I - WHAT CAN WE OBSERVE AND HOW?
1- ELECTROMAGNETIC RADIATION
Light is a form of radiation: energy that moves as electromagnetic (EM) waves. We can describe these energetic waves based on:
- the wavelength (λ), expressed in metres;
- the frequency (ν), i.e. the number of oscillations per unit of time, expressed in hertz;
- the energy (E), represented by the amplitude of the wave, expressed in electron volts.
An electromagnetic wave is characterised by its wavelength (distance between two consecutive peaks), its frequency (number of cycles per second) and its amplitude (signal strength). Source of original image: Quizlet.com.
These three variables used to describe EM radiation have an exact mathematical relationship. For example, λ and ν are inversely proportional and related to the speed at which the waves propagate in a given medium. In a vacuum, this is the speed of light (c).
λ.ν=c
The energy contained in a wave is directly related to its frequency according to Planck's constant (h):
E=h.ν
h = 6,626×10-34 J.s
Longer waves have a lower frequency and are therefore less energetic than shorter waves, which have a higher frequency. You can intuitively visualise this by imagining a skipping rope that someone is moving up and down at each end. It will take you more effort (and therefore more energy) to get more waves in the rope.
Representation of a simple harmonic motion (sine wave). Source: Wikimedia Commons
But why then do we use three different variables (λ, ν, E), each with their own physical unit, to describe the same wave? It has everything to do with the application.
There are many different types of radiation. Scientists choose the units that are easiest to use for the type of radiation they are studying. If you want to indicate the distance to the bakery, you use kilometres or metres, not centimetres or millimetres. For example, radio astronomers will often talk about frequencies (GHz, kHz), while remote sensing specialists will talk about wavelengths (micrometres -µm or 10-6 m- or nanometres -nm or 10-9 m), while astronomers studying gamma rays will tend to use electron volts.
The electromagnetic spectrum. Source: Electromagnetic Waves & Electromagnetic Spectrum, Mini Physics, modified by RMI.
What different types of electromagnetic radiation are there and which part of that broad spectrum is important for remote sensing?
The entire range of radiation according to wavelength, frequency or energy is called the “electromagnetic spectrum”.
For us humans, a small part of this spectrum is particularly important for our daily perception: visible light, with a wavelength varying between 0.4 μm and 0.7 μm. Our eyes interpret these different wavelengths as colours, ranging from blue (± 0.45 μm) to green (± 0.55 μm) to red (± 0.65 μm).
If we divide the rest of the spectrum according to wavelength, we can distinguish other areas. Short waves, such as gamma rays and X-rays (< 0.03 μm), are the most energetic.

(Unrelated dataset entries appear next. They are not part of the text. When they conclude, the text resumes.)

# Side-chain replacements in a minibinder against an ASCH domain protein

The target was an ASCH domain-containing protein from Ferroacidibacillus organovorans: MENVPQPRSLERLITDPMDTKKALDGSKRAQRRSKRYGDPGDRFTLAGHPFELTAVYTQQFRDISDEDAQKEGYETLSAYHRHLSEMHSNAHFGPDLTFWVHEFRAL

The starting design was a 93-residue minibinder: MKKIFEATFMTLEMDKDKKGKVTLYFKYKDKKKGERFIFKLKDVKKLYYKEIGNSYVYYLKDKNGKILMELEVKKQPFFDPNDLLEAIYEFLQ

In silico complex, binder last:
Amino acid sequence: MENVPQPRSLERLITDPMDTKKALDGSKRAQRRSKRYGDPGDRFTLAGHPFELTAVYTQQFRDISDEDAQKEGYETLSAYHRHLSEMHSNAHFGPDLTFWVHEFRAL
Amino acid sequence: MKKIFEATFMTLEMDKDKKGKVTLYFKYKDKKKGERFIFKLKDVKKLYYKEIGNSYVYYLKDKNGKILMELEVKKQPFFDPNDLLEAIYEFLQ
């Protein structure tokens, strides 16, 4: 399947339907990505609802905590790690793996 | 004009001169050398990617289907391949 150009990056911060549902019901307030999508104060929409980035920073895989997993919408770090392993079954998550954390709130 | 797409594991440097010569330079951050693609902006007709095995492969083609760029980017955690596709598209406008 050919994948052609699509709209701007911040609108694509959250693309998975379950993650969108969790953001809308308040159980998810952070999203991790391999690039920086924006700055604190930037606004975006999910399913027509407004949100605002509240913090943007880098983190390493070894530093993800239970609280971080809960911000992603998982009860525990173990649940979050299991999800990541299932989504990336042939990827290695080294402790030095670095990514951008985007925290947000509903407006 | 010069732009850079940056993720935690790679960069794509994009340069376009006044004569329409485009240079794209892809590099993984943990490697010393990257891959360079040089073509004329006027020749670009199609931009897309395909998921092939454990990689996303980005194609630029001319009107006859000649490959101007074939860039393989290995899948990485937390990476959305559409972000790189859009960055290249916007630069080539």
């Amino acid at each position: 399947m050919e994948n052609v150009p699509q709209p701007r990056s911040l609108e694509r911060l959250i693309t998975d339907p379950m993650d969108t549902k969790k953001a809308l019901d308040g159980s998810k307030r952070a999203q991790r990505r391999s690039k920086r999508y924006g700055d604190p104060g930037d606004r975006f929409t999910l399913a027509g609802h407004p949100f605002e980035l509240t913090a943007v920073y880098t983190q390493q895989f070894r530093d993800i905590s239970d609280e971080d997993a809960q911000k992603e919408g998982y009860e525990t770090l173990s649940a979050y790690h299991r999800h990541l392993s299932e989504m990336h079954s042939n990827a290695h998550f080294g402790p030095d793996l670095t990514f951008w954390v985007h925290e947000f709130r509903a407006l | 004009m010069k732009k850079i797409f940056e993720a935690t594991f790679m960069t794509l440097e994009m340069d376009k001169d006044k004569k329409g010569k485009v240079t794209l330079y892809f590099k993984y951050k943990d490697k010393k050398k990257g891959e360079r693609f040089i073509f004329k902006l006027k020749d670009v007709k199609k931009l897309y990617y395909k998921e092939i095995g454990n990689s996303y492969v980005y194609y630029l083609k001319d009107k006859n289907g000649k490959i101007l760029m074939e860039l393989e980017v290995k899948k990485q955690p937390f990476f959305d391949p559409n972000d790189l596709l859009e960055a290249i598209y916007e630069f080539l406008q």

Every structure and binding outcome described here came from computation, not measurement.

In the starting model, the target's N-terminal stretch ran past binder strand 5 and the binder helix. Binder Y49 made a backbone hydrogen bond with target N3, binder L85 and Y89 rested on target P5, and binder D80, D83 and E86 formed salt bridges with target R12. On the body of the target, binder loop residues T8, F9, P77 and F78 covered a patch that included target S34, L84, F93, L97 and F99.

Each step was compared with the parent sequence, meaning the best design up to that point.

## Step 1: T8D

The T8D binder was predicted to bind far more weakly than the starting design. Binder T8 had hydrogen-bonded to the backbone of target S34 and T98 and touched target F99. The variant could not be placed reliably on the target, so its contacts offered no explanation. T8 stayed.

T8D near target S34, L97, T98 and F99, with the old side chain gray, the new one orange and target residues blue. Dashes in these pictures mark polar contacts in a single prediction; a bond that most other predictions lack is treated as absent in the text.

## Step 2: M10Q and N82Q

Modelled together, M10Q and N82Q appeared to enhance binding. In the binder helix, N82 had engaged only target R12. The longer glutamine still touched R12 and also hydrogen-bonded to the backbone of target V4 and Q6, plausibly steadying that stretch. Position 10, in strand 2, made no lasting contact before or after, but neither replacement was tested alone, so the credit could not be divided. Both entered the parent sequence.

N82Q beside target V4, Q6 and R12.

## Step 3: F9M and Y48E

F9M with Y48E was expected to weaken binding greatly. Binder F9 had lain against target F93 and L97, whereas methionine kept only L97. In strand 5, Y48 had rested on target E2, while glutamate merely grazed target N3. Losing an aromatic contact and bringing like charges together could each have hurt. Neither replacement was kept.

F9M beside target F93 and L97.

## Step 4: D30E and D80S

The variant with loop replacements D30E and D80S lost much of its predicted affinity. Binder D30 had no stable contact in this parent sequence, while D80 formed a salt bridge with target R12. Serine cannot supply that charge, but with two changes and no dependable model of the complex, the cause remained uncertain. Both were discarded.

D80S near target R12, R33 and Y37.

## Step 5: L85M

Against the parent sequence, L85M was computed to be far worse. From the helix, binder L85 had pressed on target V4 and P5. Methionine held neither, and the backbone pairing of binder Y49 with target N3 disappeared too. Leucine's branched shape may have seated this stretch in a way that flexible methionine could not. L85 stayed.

Radio waves are relatively very long (> 1 m) and therefore transmit less energy. For earth observation, visible light and certain parts of the infrared and microwave ranges are mainly used.
Vertically polarised electromagnetic wave: the electric field (in red) and the magnetic field (in blue) are at right angles to each other and perpendicular to the direction of propagation.- Source: Wikimedia Commons
In addition to wavelength or frequency, there is another characteristic: polarisation. Polarisation is the plane in which the wave propagates. In other words, this is the plane in which the sinusoid depicted above is drawn. We speak of linear polarisation when this plane is fixed along the propagation direction of the wave. If this plane changes during propagation, we are dealing with circular or elliptical polarisation.